Tuesday, October 22, 2013

Its all perfectly normal ... right BH's?

I'm a mom.  But don't stop reading because you think this will be full of mommy talk.  I'm not her.  I don't associate well with other moms.  Sure, I love my kids and who I am, but there's nothing I dislike more than blogs full of parenting blah blah blah.  I have interests - my husband calls them hobbies - but I'm not sure that's the right word.  Hobbies include things like sewing, playing cards, or hiking ... sure, i'm doing those things, but I'm not blogging about them.

Its my little secret.  Its not dirty ... most of the time.  Nor is it illegal.  It costs a lot of money.  It consumes a great deal of my time.  And it makes me giddy, like a little girl.  

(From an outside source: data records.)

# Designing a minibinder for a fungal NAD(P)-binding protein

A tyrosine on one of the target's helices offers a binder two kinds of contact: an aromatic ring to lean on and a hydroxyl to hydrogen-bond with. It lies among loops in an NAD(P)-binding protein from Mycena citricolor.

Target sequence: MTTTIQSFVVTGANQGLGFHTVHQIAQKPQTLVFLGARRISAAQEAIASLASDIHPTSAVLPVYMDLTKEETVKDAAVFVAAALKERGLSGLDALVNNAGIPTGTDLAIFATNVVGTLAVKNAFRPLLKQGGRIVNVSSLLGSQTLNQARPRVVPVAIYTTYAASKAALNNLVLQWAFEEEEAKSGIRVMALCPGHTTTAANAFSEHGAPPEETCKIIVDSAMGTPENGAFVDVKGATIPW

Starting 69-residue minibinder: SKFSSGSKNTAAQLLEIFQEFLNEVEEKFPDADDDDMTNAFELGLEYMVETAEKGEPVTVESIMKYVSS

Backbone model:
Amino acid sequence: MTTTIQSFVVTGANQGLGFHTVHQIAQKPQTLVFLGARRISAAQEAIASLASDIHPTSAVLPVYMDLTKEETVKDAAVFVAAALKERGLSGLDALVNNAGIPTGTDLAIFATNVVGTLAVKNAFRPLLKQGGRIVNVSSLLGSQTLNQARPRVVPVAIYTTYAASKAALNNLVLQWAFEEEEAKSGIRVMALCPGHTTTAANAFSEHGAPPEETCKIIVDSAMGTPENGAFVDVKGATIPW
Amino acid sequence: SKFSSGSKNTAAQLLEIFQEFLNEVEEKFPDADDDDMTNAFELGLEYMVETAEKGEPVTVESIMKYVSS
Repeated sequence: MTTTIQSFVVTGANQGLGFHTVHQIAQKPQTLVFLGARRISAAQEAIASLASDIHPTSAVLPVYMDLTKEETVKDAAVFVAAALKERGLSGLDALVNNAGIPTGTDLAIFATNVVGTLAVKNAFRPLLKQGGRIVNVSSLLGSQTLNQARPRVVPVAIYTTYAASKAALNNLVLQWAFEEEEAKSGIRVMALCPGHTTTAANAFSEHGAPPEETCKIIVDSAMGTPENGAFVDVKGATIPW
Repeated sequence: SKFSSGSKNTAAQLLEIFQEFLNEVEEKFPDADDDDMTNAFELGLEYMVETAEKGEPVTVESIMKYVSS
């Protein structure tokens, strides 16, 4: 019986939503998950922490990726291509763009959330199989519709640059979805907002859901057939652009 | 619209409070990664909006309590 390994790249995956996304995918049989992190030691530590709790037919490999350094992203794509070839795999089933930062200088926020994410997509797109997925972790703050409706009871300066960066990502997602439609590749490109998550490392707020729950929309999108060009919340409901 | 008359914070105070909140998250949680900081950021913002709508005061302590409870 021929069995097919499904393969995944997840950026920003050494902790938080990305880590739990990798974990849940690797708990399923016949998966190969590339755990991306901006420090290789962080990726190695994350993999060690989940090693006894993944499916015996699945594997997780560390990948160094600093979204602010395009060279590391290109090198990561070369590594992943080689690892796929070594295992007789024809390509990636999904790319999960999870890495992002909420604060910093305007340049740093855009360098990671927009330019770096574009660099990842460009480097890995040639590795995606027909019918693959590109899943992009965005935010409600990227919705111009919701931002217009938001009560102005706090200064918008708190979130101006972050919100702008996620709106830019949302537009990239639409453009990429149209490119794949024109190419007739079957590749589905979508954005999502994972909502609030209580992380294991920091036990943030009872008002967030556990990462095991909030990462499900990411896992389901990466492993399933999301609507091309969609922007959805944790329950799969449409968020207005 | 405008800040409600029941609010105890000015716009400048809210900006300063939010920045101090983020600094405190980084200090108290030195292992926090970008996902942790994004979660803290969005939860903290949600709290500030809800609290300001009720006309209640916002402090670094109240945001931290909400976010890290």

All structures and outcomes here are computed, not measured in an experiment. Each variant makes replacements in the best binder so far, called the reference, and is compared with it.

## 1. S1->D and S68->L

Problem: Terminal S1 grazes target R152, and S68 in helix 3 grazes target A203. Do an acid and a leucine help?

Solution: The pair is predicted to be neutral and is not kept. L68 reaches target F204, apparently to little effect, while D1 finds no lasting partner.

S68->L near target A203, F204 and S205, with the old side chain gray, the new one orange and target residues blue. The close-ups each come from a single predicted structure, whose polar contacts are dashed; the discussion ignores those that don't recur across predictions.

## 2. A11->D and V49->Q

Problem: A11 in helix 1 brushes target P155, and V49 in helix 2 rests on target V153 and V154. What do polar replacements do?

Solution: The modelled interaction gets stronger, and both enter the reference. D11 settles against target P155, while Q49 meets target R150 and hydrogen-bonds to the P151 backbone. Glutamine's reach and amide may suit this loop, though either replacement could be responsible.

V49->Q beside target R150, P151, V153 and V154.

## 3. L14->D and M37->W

I'm a boy band fan!  Before you judge me, I'm not saying that I inappropriately fawn over younger men.  I'm very specific in my obsession and it goes back 25 years.  I'm a Blockhead.  What is that?  Its the word that has been given to fans of New Kids on the Block.  I hate the term.  But thanks to a cyber world full of acronyms and shortened words, we now refer to ourselves as BHs - fans of NKOTB.

This world of crazy fans is an interesting place to be.  I, like many others, have convinced myself that I AM NORMAL.  I have control over myself in the presence of the band.  I don't publicly wear my concert merchandise, and I don't force my children to listen to their music.  When you exist in a bubble full of others just like yourself, a place where so many others have taken their obsession to the highest possible level, its easy to pretend that you're normal.  But if you were to ask my husband, or my parents, or my close friends what they think, you would see eyes rolling, heads shaking, and tsks of disapproval.  Its okay. They're just jealous. Maybe.

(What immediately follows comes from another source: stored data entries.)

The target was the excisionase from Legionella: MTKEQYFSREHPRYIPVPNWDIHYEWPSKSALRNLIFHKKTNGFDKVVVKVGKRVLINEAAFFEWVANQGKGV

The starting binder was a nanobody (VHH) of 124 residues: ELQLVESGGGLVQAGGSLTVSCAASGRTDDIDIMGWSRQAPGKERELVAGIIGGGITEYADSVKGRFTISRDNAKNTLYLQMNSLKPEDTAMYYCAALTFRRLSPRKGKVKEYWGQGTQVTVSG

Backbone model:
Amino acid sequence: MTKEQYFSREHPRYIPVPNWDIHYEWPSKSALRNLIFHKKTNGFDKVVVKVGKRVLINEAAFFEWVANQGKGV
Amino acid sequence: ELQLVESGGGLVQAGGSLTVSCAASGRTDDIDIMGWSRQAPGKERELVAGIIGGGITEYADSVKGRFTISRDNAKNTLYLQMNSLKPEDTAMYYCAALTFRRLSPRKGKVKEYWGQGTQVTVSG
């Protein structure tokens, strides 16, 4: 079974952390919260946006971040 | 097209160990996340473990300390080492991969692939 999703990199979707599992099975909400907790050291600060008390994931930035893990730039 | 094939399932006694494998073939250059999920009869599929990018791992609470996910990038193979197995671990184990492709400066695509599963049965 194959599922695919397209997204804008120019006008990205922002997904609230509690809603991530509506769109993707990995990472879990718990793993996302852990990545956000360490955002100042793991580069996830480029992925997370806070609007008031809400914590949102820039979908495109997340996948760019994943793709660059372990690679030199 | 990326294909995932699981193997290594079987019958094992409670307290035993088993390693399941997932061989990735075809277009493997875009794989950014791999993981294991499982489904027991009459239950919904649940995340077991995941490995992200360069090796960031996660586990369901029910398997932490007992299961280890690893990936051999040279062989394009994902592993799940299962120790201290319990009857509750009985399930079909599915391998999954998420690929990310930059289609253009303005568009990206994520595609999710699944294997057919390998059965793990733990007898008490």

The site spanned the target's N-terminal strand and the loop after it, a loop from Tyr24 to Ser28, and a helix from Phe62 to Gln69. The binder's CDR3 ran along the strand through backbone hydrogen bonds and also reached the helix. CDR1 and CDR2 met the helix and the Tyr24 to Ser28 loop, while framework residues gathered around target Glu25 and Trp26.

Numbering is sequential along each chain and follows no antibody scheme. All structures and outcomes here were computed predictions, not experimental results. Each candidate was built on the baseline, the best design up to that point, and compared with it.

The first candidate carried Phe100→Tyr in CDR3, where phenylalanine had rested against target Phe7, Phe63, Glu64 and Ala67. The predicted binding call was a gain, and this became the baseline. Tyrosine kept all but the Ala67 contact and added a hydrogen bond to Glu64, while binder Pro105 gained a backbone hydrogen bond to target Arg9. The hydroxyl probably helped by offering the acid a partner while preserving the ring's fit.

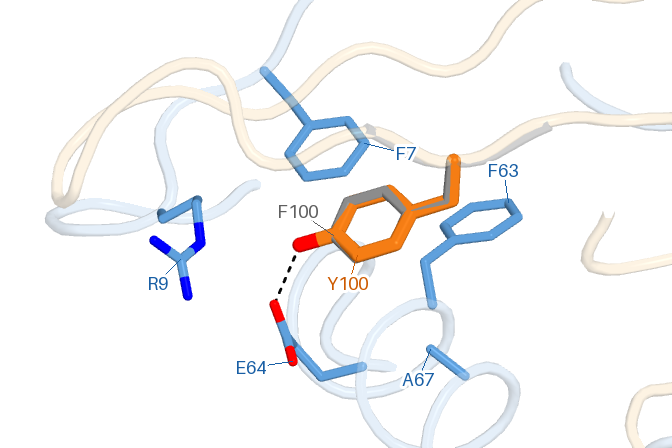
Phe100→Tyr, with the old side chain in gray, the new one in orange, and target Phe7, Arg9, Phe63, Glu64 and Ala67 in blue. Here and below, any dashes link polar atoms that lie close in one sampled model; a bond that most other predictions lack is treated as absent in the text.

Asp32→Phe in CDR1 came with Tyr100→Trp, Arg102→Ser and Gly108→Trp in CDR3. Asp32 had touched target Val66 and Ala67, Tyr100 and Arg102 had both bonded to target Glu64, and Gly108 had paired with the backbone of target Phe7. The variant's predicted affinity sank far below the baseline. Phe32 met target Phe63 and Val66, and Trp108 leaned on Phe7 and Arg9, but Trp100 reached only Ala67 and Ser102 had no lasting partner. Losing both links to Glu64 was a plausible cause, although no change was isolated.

What exactly is it that they disapprove of?  Maybe the three (soon to be 4) NKOTB cruises that I've sailed on.  The countless concerts with, not 'average' seats, but awesome closer-than-close seats.  Attending events just because one of the band members might be in attendance.  Purchasing merchandise with their photos and logos on it, not because I'll ever wear them, but just because I can. Listening almost exclusively to their music in my car.  What?  Are you shaking your head too?

There are crazier fans.  Really, there are.  Thank goodness for those women.  They make this justifiable in my warped brain.  They also make for some hilarious stories and laughs. Its okay to be a little nuts.  Life is hard, and being a parent is the most challenging job in the world.  I'm a better person and an even better mom because I've learned how to take breaks and do something for myself. I've made new friends with amazing women.  I've learned how to channel my inner 12 year old.  And I've learned that it feels good, really good, to smile from ear to ear!